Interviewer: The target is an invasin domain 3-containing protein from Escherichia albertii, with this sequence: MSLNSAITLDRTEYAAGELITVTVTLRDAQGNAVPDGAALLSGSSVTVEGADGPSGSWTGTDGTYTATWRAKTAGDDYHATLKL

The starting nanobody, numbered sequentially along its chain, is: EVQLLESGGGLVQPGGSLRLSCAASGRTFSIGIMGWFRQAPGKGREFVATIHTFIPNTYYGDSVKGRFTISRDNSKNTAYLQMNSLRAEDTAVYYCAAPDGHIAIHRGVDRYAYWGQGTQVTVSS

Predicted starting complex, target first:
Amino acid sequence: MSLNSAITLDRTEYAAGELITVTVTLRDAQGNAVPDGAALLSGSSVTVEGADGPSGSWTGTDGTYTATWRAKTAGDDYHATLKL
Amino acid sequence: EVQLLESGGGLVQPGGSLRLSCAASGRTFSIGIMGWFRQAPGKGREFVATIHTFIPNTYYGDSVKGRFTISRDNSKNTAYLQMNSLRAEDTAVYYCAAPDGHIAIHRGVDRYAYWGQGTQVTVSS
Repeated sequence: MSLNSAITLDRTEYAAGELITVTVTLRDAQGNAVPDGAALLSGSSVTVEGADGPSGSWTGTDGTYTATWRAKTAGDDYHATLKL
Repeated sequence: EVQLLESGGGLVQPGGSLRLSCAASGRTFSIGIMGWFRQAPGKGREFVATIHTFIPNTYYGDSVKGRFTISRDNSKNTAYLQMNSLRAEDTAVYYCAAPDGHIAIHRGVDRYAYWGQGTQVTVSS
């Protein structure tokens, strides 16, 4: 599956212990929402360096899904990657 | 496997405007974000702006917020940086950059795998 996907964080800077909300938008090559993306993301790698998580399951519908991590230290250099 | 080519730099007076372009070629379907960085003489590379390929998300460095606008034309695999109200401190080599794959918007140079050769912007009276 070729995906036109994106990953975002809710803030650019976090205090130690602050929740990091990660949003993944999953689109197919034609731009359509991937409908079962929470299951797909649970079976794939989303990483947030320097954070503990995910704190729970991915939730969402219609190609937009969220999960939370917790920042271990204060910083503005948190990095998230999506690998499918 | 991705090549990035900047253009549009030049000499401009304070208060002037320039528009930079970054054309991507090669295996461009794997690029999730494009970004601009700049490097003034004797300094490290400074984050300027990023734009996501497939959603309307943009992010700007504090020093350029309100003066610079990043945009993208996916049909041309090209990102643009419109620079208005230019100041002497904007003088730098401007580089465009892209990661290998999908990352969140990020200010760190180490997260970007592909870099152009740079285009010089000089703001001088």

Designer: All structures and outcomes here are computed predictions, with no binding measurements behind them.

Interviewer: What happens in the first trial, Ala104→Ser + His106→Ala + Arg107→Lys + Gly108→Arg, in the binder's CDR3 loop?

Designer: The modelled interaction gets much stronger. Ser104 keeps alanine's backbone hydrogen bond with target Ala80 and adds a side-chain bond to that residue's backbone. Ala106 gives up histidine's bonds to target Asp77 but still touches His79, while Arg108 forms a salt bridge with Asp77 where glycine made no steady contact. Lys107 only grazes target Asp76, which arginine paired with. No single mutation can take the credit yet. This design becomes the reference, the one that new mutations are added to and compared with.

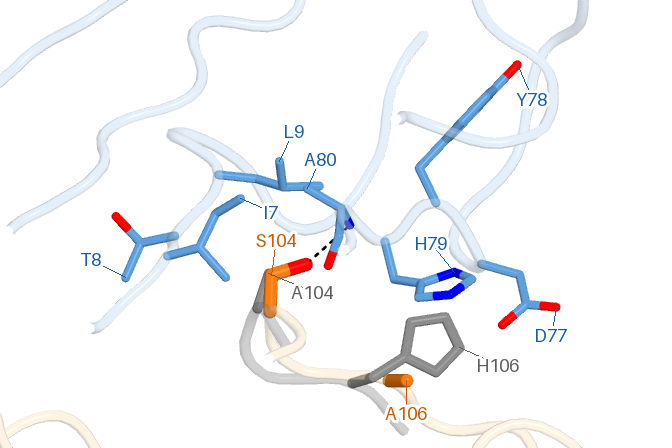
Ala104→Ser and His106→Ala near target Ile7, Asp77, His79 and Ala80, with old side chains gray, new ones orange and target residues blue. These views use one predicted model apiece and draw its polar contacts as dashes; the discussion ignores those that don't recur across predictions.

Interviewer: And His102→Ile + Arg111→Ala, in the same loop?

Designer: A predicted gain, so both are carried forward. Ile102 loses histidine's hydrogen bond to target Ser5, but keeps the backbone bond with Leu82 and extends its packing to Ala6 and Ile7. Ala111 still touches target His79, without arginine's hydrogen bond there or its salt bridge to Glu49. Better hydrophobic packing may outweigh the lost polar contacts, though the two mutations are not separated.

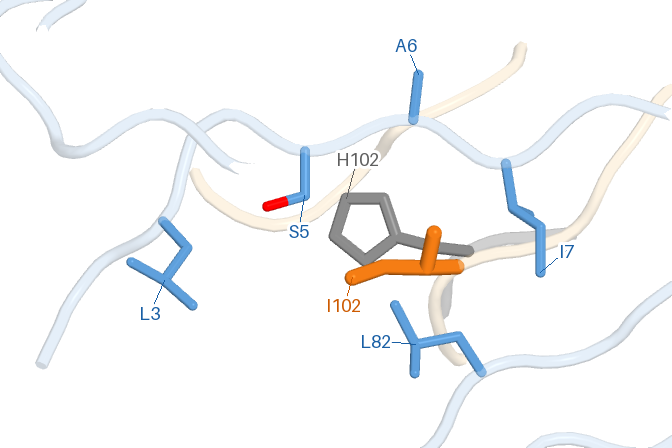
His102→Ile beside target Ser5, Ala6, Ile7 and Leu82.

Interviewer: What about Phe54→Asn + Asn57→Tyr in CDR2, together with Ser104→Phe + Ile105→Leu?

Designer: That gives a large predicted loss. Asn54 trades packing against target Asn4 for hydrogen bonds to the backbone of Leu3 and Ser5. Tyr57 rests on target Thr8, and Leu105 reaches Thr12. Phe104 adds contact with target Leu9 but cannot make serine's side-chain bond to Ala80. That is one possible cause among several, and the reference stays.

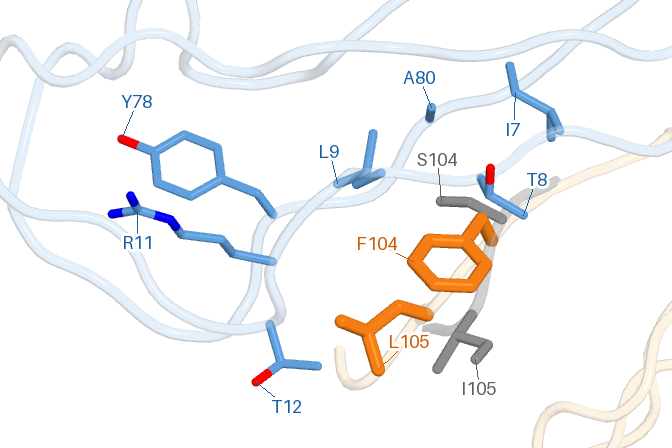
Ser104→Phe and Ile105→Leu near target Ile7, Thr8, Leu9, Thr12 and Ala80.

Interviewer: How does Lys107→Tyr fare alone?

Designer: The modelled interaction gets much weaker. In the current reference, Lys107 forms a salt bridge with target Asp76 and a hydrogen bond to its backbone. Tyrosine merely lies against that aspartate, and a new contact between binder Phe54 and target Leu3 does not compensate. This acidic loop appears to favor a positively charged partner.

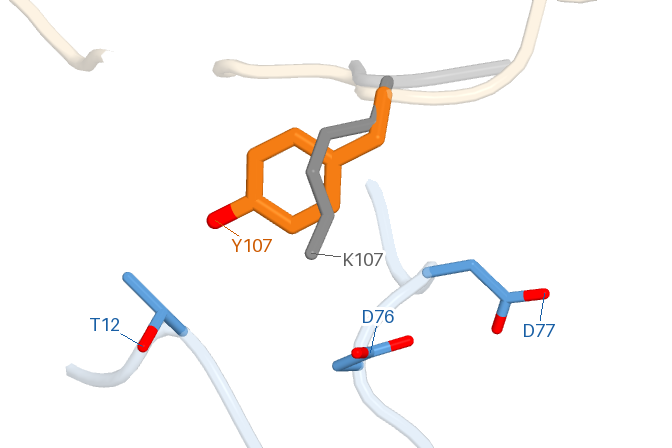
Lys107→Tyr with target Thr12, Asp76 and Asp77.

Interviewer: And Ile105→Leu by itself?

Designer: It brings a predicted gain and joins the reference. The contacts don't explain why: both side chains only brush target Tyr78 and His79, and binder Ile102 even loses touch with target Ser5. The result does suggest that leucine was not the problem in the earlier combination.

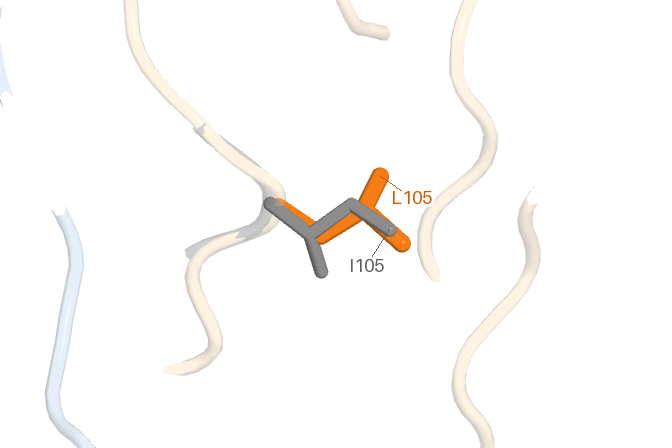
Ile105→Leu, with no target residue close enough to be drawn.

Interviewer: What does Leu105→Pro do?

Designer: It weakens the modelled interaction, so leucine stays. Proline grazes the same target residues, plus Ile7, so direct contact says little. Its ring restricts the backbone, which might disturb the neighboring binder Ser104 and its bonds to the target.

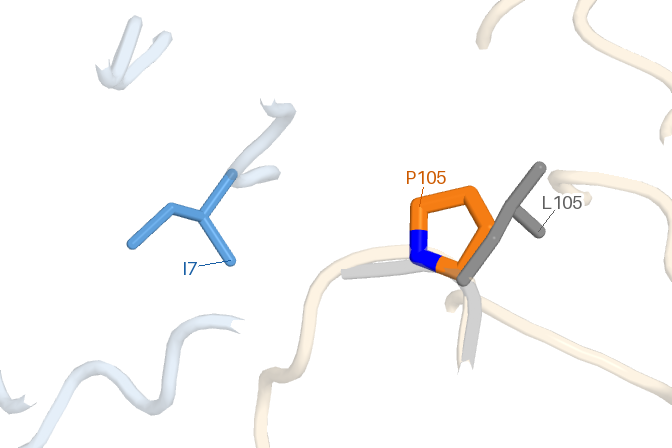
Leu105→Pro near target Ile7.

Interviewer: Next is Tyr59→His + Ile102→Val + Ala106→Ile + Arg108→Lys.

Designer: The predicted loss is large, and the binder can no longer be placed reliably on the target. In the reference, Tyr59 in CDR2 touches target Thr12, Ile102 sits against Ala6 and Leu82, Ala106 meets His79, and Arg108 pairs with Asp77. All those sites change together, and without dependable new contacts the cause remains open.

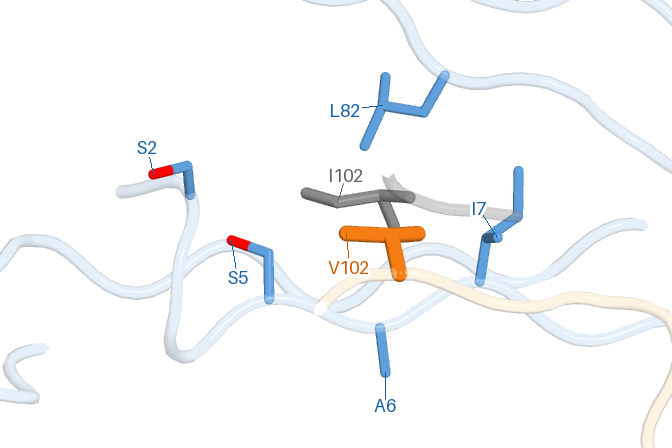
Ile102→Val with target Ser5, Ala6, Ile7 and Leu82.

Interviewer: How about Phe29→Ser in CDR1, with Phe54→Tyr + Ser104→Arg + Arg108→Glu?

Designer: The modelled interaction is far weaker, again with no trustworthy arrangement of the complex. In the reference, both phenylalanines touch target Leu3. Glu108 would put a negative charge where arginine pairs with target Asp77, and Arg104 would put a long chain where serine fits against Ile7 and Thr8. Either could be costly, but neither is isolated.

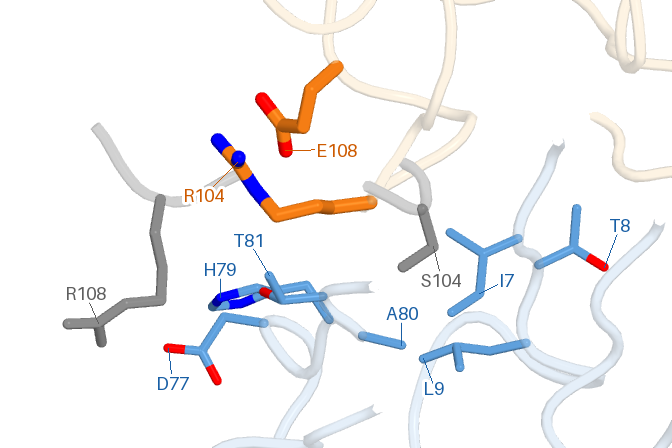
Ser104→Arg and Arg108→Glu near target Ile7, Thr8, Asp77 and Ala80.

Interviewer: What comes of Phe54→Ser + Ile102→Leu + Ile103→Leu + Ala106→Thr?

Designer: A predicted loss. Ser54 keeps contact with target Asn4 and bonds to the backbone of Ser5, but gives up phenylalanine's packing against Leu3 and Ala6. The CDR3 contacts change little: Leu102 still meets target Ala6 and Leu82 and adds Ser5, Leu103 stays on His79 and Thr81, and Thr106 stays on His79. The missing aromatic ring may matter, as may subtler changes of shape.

=======

• _REQUIREMENT_: Please retype all the entries word for word, omitting the pictures.

• _REPLY TO THE EXERCISE_:
Interviewer: The target is an invasin domain 3-containing protein from Escherichia albertii, with this sequence: MSLNSAITLDRTEYAAGELITVTVTLRDAQGNAVPDGAALLSGSSVTVEGADGPSGSWTGTDGTYTATWRAKTAGDDYHATLKL

The starting nanobody, numbered sequentially along its chain, is: EVQLLESGGGLVQPGGSLRLSCAASGRTFSIGIMGWFRQAPGKGREFVATIHTFIPNTYYGDSVKGRFTISRDNSKNTAYLQMNSLRAEDTAVYYCAAPDGHIAIHRGVDRYAYWGQGTQVTVSS

Predicted starting complex, target first:
Amino acid sequence: MSLNSAITLDRTEYAAGELITVTVTLRDAQGNAVPDGAALLSGSSVTVEGADGPSGSWTGTDGTYTATWRAKTAGDDYHATLKL
Amino acid sequence: EVQLLESGGGLVQPGGSLRLSCAASGRTFSIGIMGWFRQAPGKGREFVATIHTFIPNTYYGDSVKGRFTISRDNSKNTAYLQMNSLRAEDTAVYYCAAPDGHIAIHRGVDRYAYWGQGTQVTVSS
Repeated sequence: MSLNSAITLDRTEYAAGELITVTVTLRDAQGNAVPDGAALLSGSSVTVEGADGPSGSWTGTDGTYTATWRAKTAGDDYHATLKL
Repeated sequence: EVQLLESGGGLVQPGGSLRLSCAASGRTFSIGIMGWFRQAPGKGREFVATIHTFIPNTYYGDSVKGRFTISRDNSKNTAYLQMNSLRAEDTAVYYCAAPDGHIAIHRGVDRYAYWGQGTQVTVSS
């Protein structure tokens, strides 16, 4: 599956212990929402360096899904990657 | 496997405007974000702006917020940086950059795998 996907964080800077909300938008090559993306993301790698998580399951519908991590230290250099 | 080519730099007076372009070629379907960085003489590379390929998300460095606008034309695999109200401190080599794959918007140079050769912007009276 070729995906036109994106990953975002809710803030650019976090205090130690602050929740990091990660949003993944999953689109197919034609731009359509991937409908079962929470299951797909649970079976794939989303990483947030320097954070503990995910704190729970991915939730969402219609190609937009969220999960939370917790920042271990204060910083503005948190990095998230999506690998499918 | 991705090549990035900047253009549009030049000499401009304070208060002037320039528009930079970054054309991507090669295996461009794997690029999730494009970004601009700049490097003034004797300094490290400074984050300027990023734009996501497939959603309307943009992010700007504090020093350029309100003066610079990043945009993208996916049909041309090209990102643009419109620079208005230019100041002497904007003088730098401007580089465009892209990661290998999908990352969140990020200010760190180490997260970007592909870099152009740079285009010089000089703001001088």

Designer: All structures and outcomes here are computed predictions, with no binding measurements behind them.

Interviewer: What happens in the first trial, Ala104→Ser + His106→Ala + Arg107→Lys + Gly108→Arg, in the binder's CDR3 loop?

Designer: The modelled interaction gets much stronger. Ser104 keeps alanine's backbone hydrogen bond with target Ala80 and adds a side-chain bond to that residue's backbone. Ala106 gives up histidine's bonds to target Asp77 but still touches His79, while Arg108 forms a salt bridge with Asp77 where glycine made no steady contact. Lys107 only grazes target Asp76, which arginine paired with. No single mutation can take the credit yet. This design becomes the reference, the one that new mutations are added to and compared with.

Ala104→Ser and His106→Ala near target Ile7, Asp77, His79 and Ala80, with old side chains gray, new ones orange and target residues blue. These views use one predicted model apiece and draw its polar contacts as dashes; the discussion ignores those that don't recur across predictions.

Interviewer: And His102→Ile + Arg111→Ala, in the same loop?

Designer: A predicted gain, so both are carried forward. Ile102 loses histidine's hydrogen bond to target Ser5, but keeps the backbone bond with Leu82 and extends its packing to Ala6 and Ile7. Ala111 still touches target His79, without arginine's hydrogen bond there or its salt bridge to Glu49. Better hydrophobic packing may outweigh the lost polar contacts, though the two mutations are not separated.

His102→Ile beside target Ser5, Ala6, Ile7 and Leu82.

Interviewer: What about Phe54→Asn + Asn57→Tyr in CDR2, together with Ser104→Phe + Ile105→Leu?

Designer: That gives a large predicted loss. Asn54 trades packing against target Asn4 for hydrogen bonds to the backbone of Leu3 and Ser5. Tyr57 rests on target Thr8, and Leu105 reaches Thr12. Phe104 adds contact with target Leu9 but cannot make serine's side-chain bond to Ala80. That is one possible cause among several, and the reference stays.

Ser104→Phe and Ile105→Leu near target Ile7, Thr8, Leu9, Thr12 and Ala80.

Interviewer: How does Lys107→Tyr fare alone?

Designer: The modelled interaction gets much weaker. In the current reference, Lys107 forms a salt bridge with target Asp76 and a hydrogen bond to its backbone. Tyrosine merely lies against that aspartate, and a new contact between binder Phe54 and target Leu3 does not compensate. This acidic loop appears to favor a positively charged partner.

Lys107→Tyr with target Thr12, Asp76 and Asp77.

Interviewer: And Ile105→Leu by itself?

Designer: It brings a predicted gain and joins the reference. The contacts don't explain why: both side chains only brush target Tyr78 and His79, and binder Ile102 even loses touch with target Ser5. The result does suggest that leucine was not the problem in the earlier combination.

Ile105→Leu, with no target residue close enough to be drawn.

Interviewer: What does Leu105→Pro do?

Designer: It weakens the modelled interaction, so leucine stays. Proline grazes the same target residues, plus Ile7, so direct contact says little. Its ring restricts the backbone, which might disturb the neighboring binder Ser104 and its bonds to the target.

Leu105→Pro near target Ile7.

Interviewer: Next is Tyr59→His + Ile102→Val + Ala106→Ile + Arg108→Lys.

Designer: The predicted loss is large, and the binder can no longer be placed reliably on the target. In the reference, Tyr59 in CDR2 touches target Thr12, Ile102 sits against Ala6 and Leu82, Ala106 meets His79, and Arg108 pairs with Asp77. All those sites change together, and without dependable new contacts the cause remains open.

Ile102→Val with target Ser5, Ala6, Ile7 and Leu82.

Interviewer: How about Phe29→Ser in CDR1, with Phe54→Tyr + Ser104→Arg + Arg108→Glu?

Designer: The modelled interaction is far weaker, again with no trustworthy arrangement of the complex. In the reference, both phenylalanines touch target Leu3. Glu108 would put a negative charge where arginine pairs with target Asp77, and Arg104 would put a long chain where serine fits against Ile7 and Thr8. Either could be costly, but neither is isolated.

Ser104→Arg and Arg108→Glu near target Ile7, Thr8, Asp77 and Ala80.

Interviewer: What comes of Phe54→Ser + Ile102→Leu + Ile103→Leu + Ala106→Thr?

Designer: A predicted loss. Ser54 keeps contact with target Asn4 and bonds to the backbone of Ser5, but gives up phenylalanine's packing against Leu3 and Ala6. The CDR3 contacts change little: Leu102 still meets target Ala6 and Leu82 and adds Ser5, Leu103 stays on His79 and Thr81, and Thr106 stays on His79. The missing aromatic ring may matter, as may subtler changes of shape.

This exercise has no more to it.